In this Probability Density Function, am I doing it right?

Question

Consider a model consisting of random variables $X,Y$ and $Z: Y=Xw+Z$, where $Z∼U[−1,1]$.

Answer 1

Your question is right, other than talking about their independence ( which they are not having the equality $Y=\omega X + Z$ means they cannot be ! ).

For writing it down you can do it this way (although your intuition is fine, it may not be for more complicated problems) :

Let $F_{Y|X=x}$ be the conditional CDF, and $f_{Y|X=x}$ the conditional PDF.

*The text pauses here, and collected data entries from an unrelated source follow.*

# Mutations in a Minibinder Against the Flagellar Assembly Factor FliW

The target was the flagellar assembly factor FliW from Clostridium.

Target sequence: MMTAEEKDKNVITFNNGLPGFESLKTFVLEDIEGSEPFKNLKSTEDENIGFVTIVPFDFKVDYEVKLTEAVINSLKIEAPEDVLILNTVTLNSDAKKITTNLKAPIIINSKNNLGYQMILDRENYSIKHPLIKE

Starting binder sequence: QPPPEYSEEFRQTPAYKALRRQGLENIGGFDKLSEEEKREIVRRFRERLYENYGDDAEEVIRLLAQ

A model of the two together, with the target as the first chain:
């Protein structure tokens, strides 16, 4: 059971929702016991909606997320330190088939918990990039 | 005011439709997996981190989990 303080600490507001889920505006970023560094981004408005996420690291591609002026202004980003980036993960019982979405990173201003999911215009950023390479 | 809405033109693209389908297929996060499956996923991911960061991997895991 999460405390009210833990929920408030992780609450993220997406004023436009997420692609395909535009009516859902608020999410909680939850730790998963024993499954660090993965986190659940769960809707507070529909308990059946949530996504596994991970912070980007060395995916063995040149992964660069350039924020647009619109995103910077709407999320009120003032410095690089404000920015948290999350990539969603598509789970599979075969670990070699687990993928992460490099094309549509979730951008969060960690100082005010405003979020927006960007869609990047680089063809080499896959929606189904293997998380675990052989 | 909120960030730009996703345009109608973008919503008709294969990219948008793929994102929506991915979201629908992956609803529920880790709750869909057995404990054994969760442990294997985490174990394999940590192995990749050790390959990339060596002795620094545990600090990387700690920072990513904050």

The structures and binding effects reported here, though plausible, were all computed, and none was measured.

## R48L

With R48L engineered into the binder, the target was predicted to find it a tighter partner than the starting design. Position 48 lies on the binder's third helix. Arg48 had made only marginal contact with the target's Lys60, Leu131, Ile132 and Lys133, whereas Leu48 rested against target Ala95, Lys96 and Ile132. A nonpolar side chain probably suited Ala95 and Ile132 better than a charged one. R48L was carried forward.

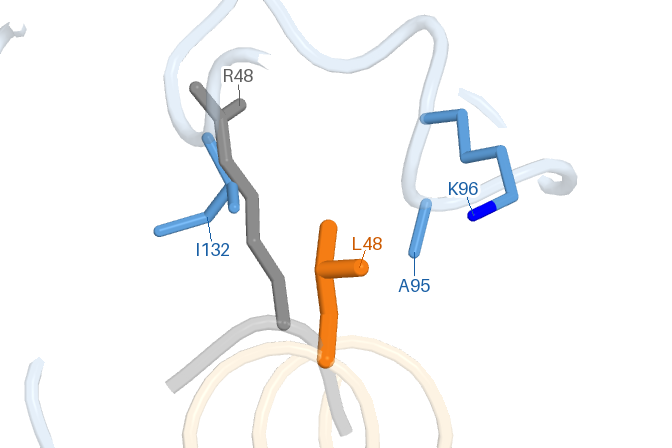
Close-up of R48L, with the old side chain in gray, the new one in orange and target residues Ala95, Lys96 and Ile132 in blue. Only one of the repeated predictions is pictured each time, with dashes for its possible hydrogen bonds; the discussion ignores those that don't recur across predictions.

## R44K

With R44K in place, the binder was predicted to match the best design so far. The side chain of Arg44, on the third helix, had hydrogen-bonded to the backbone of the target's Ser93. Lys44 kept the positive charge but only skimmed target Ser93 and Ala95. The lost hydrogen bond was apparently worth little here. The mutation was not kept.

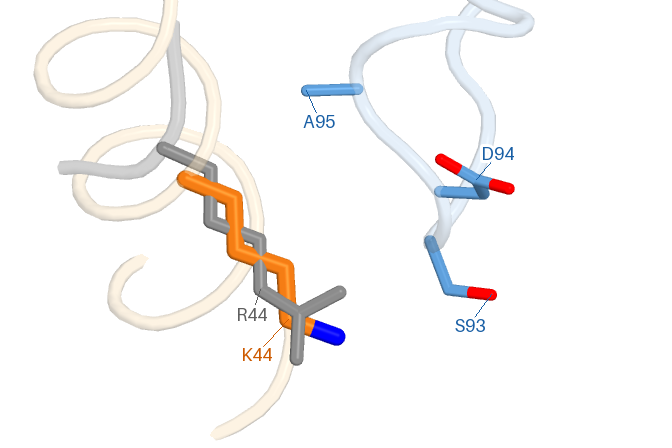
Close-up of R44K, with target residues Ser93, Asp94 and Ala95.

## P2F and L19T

Recall $\frac{d}{da}F_{Y|X=x}(a)=f_{Y|X=x}(a)$ (fundamental theorem of calculus + definitions of CDF and PDF). Now calculate

For $a \in [\omega x-\frac{1}{2},\omega x+\frac{1}{2}]$

\begin{align} F_{Y|X=x}(a) =& \mathbb{P}(Z \leq a-\omega x) \\ =& a-\omega x - \frac{1}{2} \end{align}

hence $\frac{d}{da}F_{Y|X=x}(a)=1=f_{Y|X=x}(a)$ for $a \in [\omega x-\frac{1}{2},\omega x+\frac{1}{2}]$.